OP-ED: THE LEBANESE REVOLUTION MUST ABOLISH THE KAFALA SYSTEM

November 21/2019 – Under Lebanon’s horrific Kafala (‘sponsorship’) system, the legal status of migrant domestic workers is tied to that of their employers. In effect this means that if, out of desperation, she flees the house, she automatically becomes an illegal alien. On the streets of Lebanon, she can find herself as vulnerable, if not more so, than in the abusive household that she fled. And if caught, she could be thrown in prison. In some, but by no means rare, cases, these women end up killing themselves or getting killed.

This bleak image is the daily reality of countless migrant domestic workers in Lebanon, who are estimated to be between 250,000 and 300,000 in a country of around 5-6 million people. More recently, the arrival in Addis Abeba of seven corpses from Lebanon, documented by Zecharias Zelalem for Addis Standard, once again highlighted the dangerous nature of working conditions for migrant domestic workers in Lebanon.

The lives of women like Lediya Bekele, Woinshet Nigusseie and Mekedes Gadisa and girls like Agere Mandefrot (who was only 16 when she started working in Lebanon), four of the seven documented by Zelalem, rarely get press coverage in Lebanon.

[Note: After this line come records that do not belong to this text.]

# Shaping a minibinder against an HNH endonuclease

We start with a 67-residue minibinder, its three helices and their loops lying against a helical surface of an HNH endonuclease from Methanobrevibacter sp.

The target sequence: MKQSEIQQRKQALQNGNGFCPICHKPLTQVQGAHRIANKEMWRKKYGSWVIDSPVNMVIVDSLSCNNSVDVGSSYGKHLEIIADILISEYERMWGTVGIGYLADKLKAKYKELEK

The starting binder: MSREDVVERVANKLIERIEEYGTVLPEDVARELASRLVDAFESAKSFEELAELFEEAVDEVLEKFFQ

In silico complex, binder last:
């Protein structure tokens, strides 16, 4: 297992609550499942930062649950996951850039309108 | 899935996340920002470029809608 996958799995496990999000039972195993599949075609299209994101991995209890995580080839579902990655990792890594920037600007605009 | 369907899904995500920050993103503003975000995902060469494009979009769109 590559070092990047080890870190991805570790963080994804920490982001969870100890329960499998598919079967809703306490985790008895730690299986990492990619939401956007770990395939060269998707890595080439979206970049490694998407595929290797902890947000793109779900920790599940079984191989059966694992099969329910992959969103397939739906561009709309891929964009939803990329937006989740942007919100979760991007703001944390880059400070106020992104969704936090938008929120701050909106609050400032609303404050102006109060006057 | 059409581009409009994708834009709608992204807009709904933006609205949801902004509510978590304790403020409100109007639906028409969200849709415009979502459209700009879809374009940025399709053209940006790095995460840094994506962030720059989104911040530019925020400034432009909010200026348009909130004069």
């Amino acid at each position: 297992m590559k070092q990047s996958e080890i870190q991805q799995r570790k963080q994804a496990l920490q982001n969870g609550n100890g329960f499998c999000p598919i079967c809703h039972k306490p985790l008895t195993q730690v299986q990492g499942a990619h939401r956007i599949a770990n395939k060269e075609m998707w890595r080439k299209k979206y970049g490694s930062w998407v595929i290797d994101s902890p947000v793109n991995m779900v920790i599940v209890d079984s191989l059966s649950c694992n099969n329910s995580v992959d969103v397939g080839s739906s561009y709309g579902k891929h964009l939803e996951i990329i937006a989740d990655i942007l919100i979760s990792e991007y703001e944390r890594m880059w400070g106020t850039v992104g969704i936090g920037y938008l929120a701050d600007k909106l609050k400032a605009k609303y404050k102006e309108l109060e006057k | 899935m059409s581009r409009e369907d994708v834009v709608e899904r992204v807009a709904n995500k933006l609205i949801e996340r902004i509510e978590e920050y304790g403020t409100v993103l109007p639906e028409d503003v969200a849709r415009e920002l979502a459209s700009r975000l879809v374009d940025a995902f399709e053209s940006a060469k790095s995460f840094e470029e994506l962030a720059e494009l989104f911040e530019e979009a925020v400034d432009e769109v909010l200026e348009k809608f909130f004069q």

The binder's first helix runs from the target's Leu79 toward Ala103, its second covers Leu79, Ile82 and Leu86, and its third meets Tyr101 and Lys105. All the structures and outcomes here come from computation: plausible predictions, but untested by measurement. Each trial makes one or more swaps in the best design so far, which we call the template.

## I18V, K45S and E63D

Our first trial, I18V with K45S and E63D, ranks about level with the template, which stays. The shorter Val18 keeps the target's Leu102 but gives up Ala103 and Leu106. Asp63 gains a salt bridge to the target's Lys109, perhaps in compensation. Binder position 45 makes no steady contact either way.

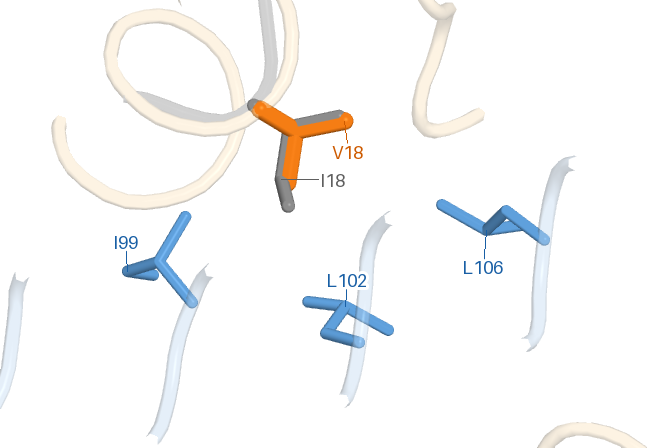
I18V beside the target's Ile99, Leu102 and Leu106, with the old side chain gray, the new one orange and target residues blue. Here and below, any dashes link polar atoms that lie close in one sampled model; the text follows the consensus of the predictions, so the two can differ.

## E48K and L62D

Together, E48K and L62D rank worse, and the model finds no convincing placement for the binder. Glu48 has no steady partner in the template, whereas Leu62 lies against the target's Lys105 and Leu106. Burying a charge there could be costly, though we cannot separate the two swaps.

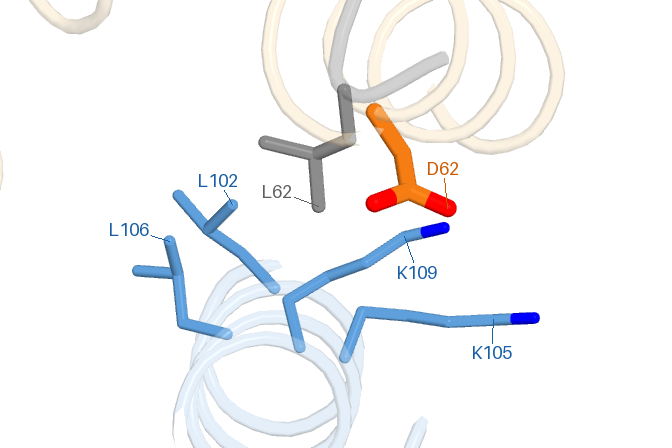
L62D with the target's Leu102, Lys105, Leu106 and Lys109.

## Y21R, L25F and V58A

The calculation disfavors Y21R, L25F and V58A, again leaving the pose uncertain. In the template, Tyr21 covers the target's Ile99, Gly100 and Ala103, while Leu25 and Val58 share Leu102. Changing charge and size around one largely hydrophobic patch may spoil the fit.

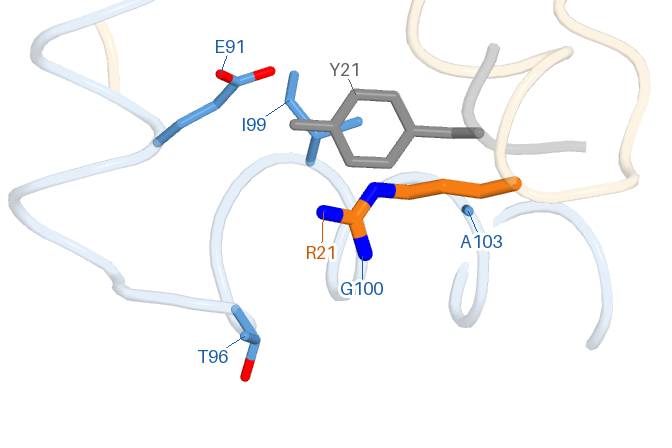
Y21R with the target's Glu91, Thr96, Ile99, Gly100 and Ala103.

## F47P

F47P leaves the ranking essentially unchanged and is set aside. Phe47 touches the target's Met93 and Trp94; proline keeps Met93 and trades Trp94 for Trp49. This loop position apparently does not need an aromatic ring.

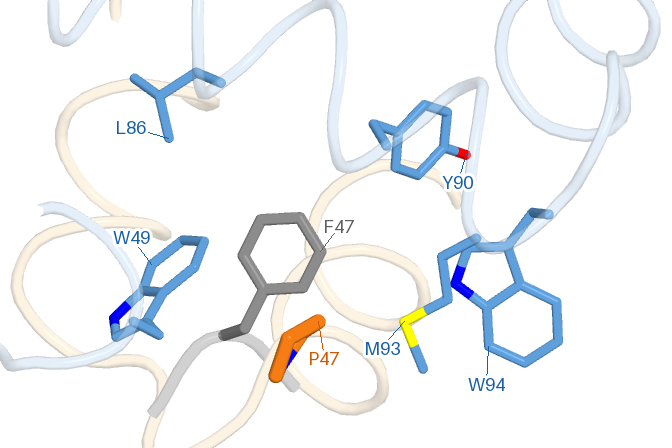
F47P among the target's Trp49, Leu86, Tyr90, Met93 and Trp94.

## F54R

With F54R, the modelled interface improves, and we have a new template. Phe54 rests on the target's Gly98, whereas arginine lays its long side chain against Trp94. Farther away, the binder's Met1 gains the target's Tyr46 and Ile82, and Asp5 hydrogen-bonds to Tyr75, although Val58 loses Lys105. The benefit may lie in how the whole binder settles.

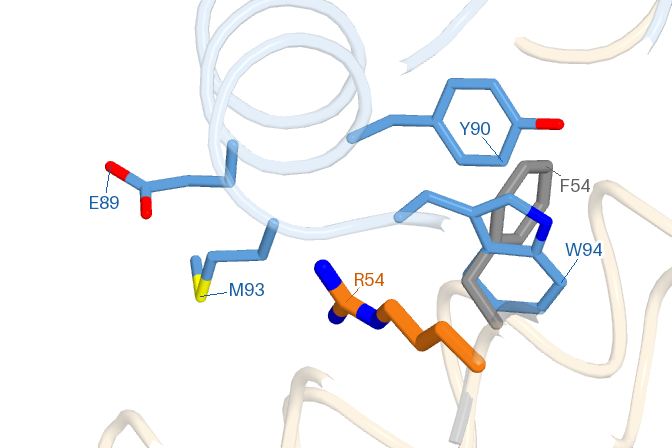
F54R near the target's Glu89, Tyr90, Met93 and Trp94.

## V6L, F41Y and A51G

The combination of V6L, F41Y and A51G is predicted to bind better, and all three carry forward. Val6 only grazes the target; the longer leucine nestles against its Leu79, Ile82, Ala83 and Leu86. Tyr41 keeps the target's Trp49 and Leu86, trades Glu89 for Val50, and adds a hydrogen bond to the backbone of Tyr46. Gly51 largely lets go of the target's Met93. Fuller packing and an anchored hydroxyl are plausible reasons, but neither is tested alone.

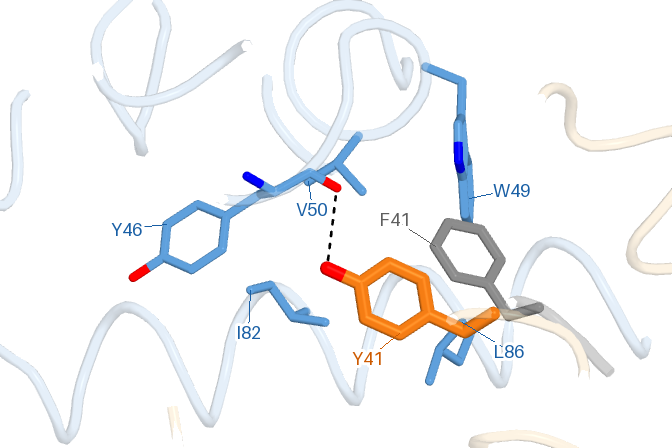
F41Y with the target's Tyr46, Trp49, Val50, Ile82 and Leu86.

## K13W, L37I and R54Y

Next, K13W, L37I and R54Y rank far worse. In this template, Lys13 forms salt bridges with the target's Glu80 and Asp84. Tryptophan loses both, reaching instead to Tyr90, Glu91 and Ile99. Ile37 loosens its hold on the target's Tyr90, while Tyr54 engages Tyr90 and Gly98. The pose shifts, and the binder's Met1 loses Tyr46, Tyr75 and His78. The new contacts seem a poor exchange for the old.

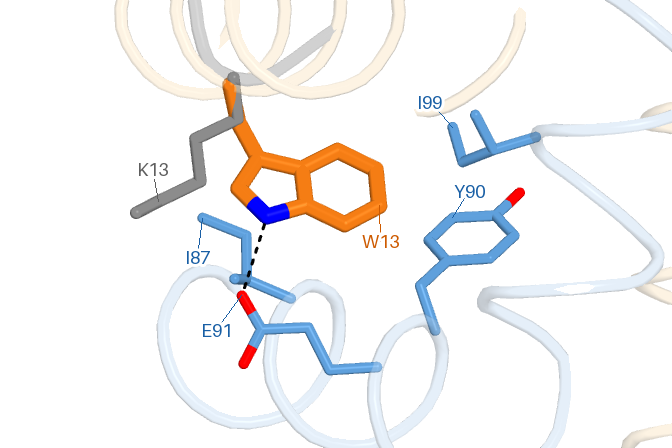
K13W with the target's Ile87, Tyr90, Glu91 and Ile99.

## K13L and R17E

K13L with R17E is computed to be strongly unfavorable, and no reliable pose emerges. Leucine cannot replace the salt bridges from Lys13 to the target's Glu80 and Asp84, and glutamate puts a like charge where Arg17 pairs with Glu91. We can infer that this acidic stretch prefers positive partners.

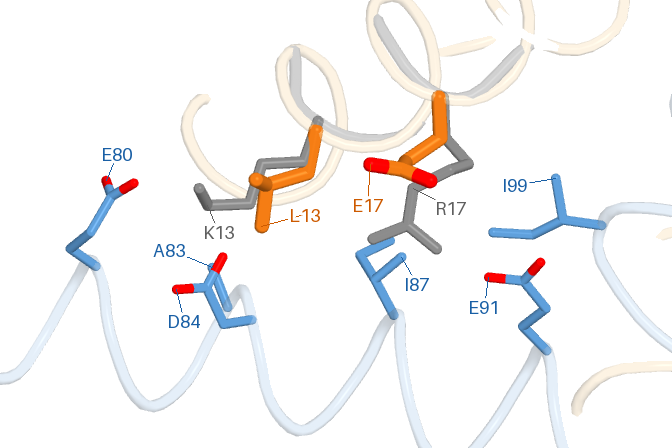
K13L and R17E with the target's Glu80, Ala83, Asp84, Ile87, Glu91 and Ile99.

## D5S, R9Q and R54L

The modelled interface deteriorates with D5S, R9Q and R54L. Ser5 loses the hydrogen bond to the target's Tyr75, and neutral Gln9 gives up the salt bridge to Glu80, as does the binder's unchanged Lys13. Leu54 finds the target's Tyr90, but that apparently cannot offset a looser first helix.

With the exception of occasional print coverage and rare TV interventions in the form of investigations, migrant domestic workers in Lebanon are commonly rendered invisible. Even Nigusseie, who died on October 31st at Beirut’s Rafic Hariri International Airport prior to boarding to return to Ethiopia after suffering in Lebanon, received no coverage in the Lebanese press.